## Instructions to follow
Below are some records. Print exactly the lines between the one holding "Analyst: All structures" and the one holding "Engineer: Assume A97L", inclusive, and nothing else.

+++ Data for this task +++

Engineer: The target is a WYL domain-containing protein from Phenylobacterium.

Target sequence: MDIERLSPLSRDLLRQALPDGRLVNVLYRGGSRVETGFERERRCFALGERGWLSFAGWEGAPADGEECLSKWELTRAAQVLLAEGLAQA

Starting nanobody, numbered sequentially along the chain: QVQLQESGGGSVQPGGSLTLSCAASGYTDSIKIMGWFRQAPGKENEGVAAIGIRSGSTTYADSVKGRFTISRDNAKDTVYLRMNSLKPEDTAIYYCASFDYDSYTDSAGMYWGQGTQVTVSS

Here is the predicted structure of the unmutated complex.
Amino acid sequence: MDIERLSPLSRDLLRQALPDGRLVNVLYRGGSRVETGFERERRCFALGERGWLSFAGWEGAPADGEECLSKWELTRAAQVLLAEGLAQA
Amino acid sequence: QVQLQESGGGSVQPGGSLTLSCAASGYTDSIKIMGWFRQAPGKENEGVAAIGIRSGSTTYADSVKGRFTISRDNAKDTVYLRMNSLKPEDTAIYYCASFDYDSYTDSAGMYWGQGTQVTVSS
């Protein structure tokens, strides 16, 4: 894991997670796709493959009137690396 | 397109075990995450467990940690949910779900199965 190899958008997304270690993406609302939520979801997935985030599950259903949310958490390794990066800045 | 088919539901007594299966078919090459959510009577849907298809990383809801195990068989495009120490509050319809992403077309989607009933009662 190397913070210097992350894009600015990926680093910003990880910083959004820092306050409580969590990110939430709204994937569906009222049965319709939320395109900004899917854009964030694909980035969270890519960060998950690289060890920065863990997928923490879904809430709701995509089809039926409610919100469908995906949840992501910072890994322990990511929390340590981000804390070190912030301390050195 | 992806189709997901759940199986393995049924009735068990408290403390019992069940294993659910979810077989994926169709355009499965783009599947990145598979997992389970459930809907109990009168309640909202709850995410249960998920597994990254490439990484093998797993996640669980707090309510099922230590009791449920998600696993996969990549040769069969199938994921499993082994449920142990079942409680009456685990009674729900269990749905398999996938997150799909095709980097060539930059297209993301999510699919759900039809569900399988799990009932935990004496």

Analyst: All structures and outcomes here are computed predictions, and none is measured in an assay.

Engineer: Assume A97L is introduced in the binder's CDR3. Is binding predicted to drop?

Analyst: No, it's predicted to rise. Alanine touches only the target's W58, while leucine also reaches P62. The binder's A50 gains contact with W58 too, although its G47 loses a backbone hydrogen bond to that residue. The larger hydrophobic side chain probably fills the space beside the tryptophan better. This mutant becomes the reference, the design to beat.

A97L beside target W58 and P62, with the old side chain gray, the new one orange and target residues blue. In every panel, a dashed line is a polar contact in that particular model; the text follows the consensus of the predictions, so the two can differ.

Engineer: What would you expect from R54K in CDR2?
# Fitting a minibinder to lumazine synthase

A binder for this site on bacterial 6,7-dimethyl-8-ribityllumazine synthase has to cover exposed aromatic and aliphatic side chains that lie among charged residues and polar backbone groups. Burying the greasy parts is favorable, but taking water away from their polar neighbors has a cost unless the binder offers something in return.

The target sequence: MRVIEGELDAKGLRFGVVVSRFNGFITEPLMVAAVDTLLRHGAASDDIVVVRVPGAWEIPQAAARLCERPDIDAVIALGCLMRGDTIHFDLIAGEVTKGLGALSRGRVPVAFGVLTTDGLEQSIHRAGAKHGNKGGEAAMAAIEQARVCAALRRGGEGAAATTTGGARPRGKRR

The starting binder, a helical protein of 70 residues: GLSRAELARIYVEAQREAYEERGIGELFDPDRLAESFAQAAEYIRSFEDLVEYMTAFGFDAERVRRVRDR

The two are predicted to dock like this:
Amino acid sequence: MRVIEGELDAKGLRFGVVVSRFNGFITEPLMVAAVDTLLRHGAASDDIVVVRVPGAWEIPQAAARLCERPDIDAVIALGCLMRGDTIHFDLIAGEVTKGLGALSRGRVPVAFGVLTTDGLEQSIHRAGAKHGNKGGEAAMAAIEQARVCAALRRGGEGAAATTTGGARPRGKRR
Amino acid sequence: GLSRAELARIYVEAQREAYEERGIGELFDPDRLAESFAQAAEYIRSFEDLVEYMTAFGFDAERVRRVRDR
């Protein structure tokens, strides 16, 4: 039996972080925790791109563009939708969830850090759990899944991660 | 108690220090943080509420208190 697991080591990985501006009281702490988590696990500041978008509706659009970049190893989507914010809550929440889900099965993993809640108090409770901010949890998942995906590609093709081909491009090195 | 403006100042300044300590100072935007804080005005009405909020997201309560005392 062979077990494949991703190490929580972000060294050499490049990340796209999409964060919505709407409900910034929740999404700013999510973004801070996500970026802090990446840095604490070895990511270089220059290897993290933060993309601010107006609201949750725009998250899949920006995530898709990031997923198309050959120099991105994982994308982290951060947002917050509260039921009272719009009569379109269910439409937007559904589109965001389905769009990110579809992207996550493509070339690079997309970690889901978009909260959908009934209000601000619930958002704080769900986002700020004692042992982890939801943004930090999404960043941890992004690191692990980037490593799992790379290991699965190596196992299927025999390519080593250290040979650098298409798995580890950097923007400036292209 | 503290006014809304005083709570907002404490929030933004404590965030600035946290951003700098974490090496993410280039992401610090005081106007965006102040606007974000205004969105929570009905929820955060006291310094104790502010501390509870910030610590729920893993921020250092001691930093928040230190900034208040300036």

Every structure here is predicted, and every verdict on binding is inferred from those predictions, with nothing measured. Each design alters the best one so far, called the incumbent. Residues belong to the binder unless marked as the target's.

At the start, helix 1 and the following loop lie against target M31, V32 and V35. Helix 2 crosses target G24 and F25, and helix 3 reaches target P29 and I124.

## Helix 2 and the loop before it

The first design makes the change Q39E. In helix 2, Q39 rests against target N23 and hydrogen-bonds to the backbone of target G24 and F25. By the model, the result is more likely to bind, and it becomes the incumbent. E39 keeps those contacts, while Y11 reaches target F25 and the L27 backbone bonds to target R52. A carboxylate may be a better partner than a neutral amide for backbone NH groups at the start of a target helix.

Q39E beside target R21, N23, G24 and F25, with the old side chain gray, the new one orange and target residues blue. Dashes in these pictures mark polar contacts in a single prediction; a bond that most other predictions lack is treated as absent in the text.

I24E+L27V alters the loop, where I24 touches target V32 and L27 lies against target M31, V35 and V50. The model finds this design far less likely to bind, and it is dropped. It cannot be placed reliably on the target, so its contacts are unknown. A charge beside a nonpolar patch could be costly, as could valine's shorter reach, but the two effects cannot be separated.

+++

## Solution to the exercise
Analyst: All structures and outcomes here are computed predictions, and none is measured in an assay.

Engineer: Assume A97L is introduced in the binder's CDR3. Is binding predicted to drop?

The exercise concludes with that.